_Work order_.
Look at every line below and count those containing "reaches". Answer with the number only.

=== Extracted information ===

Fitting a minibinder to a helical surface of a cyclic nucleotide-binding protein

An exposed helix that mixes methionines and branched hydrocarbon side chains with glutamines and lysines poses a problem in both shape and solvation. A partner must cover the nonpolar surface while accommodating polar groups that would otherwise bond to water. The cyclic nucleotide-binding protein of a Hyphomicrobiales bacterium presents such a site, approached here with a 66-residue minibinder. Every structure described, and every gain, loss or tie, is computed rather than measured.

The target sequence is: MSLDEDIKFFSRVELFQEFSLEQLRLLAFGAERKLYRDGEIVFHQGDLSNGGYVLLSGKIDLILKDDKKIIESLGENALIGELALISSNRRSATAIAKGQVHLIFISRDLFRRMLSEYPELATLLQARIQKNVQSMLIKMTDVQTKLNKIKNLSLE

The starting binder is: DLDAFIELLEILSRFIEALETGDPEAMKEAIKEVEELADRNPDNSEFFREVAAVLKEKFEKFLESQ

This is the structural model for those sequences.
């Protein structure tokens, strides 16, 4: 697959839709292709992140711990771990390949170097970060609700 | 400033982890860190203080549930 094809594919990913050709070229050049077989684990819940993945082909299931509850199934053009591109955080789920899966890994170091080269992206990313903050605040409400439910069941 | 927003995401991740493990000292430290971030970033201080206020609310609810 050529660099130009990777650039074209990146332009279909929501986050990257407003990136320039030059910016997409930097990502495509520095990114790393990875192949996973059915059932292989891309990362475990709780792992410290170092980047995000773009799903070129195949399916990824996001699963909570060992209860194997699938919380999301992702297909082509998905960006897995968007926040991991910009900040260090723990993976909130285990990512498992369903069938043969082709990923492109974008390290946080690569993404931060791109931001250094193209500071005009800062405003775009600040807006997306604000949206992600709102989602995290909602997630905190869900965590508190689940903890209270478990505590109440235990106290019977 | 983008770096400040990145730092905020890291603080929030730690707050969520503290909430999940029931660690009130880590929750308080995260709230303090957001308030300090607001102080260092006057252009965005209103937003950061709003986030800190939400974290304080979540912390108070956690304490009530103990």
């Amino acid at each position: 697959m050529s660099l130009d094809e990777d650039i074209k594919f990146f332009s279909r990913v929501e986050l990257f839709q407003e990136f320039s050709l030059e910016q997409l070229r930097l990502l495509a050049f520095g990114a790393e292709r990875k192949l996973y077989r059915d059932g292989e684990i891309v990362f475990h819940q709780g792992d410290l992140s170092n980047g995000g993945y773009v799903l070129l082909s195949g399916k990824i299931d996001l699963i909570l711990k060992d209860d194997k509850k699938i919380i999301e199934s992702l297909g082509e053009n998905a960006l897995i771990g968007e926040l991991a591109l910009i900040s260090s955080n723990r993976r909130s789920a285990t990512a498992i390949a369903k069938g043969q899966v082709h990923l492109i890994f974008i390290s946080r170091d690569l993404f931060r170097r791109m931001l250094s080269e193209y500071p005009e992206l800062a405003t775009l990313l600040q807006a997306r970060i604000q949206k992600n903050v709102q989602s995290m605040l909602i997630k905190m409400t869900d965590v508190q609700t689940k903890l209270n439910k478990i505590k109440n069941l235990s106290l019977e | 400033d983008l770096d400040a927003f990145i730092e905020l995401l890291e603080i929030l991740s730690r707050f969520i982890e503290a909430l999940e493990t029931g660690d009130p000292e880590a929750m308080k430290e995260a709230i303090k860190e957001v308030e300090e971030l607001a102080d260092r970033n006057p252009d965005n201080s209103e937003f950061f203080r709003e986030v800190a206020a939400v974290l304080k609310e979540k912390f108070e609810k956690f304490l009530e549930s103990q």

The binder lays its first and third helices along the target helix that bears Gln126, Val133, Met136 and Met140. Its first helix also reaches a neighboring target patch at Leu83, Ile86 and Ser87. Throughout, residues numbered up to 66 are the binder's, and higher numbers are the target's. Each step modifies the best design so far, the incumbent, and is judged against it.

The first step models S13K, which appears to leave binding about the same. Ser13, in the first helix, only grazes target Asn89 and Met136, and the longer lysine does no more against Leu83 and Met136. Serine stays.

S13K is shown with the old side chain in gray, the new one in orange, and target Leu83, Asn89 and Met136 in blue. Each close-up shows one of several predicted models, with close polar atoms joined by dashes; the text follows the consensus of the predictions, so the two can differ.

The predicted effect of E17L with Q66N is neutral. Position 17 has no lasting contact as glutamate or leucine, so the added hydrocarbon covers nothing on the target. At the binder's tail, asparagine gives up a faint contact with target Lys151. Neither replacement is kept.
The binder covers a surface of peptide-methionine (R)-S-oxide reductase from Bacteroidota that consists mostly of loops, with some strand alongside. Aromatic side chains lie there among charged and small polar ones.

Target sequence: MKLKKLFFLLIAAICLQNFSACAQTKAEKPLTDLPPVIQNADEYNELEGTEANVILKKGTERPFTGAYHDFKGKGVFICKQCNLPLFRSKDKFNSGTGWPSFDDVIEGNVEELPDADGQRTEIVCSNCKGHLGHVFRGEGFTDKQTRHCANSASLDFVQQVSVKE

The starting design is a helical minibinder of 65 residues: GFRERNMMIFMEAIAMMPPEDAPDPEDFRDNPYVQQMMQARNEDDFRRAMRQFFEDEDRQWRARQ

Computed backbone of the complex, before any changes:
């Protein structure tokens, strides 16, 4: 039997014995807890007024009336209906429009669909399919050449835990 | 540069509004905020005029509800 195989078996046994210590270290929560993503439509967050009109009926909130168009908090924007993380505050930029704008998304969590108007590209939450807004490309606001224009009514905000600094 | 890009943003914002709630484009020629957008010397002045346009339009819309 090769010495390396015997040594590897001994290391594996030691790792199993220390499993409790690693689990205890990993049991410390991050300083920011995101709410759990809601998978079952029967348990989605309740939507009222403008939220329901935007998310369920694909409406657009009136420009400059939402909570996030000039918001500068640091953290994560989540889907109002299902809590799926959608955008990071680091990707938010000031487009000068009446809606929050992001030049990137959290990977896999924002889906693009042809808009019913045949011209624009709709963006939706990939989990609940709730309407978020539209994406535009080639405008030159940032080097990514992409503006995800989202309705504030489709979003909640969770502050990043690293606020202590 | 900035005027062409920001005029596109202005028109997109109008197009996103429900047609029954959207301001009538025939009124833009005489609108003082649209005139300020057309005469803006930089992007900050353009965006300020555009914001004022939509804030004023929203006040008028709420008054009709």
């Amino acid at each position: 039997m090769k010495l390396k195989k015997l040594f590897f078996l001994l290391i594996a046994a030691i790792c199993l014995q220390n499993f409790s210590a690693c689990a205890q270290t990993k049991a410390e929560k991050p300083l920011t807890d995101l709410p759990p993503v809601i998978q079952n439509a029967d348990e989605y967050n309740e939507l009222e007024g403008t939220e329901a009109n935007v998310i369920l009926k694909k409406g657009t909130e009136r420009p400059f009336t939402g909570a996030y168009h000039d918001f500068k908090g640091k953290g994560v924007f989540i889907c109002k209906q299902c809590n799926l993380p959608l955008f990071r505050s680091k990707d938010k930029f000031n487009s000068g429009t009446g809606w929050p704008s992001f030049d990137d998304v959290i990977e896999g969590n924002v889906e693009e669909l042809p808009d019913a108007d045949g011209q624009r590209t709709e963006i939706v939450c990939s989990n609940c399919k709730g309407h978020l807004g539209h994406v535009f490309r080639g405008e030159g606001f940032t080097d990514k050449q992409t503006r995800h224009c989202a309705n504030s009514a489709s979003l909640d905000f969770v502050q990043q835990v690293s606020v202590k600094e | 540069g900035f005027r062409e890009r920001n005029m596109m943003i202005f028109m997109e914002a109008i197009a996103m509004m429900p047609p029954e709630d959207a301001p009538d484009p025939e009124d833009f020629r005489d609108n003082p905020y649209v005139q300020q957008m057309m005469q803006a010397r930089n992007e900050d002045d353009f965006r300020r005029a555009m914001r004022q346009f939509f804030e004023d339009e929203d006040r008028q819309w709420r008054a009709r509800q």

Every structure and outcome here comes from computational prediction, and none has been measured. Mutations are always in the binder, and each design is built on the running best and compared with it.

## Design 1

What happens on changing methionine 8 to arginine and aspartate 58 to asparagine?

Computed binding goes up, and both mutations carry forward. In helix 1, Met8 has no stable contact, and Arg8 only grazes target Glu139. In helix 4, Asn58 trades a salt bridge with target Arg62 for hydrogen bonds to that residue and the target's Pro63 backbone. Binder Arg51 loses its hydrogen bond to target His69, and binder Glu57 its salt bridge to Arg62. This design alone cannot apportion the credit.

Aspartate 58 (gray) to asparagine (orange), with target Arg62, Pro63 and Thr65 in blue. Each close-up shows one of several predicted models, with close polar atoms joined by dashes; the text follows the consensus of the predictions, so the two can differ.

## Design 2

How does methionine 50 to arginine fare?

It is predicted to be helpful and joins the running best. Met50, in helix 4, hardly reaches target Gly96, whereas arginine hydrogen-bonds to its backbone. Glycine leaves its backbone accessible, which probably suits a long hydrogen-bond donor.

===

_Exercise answer_.
2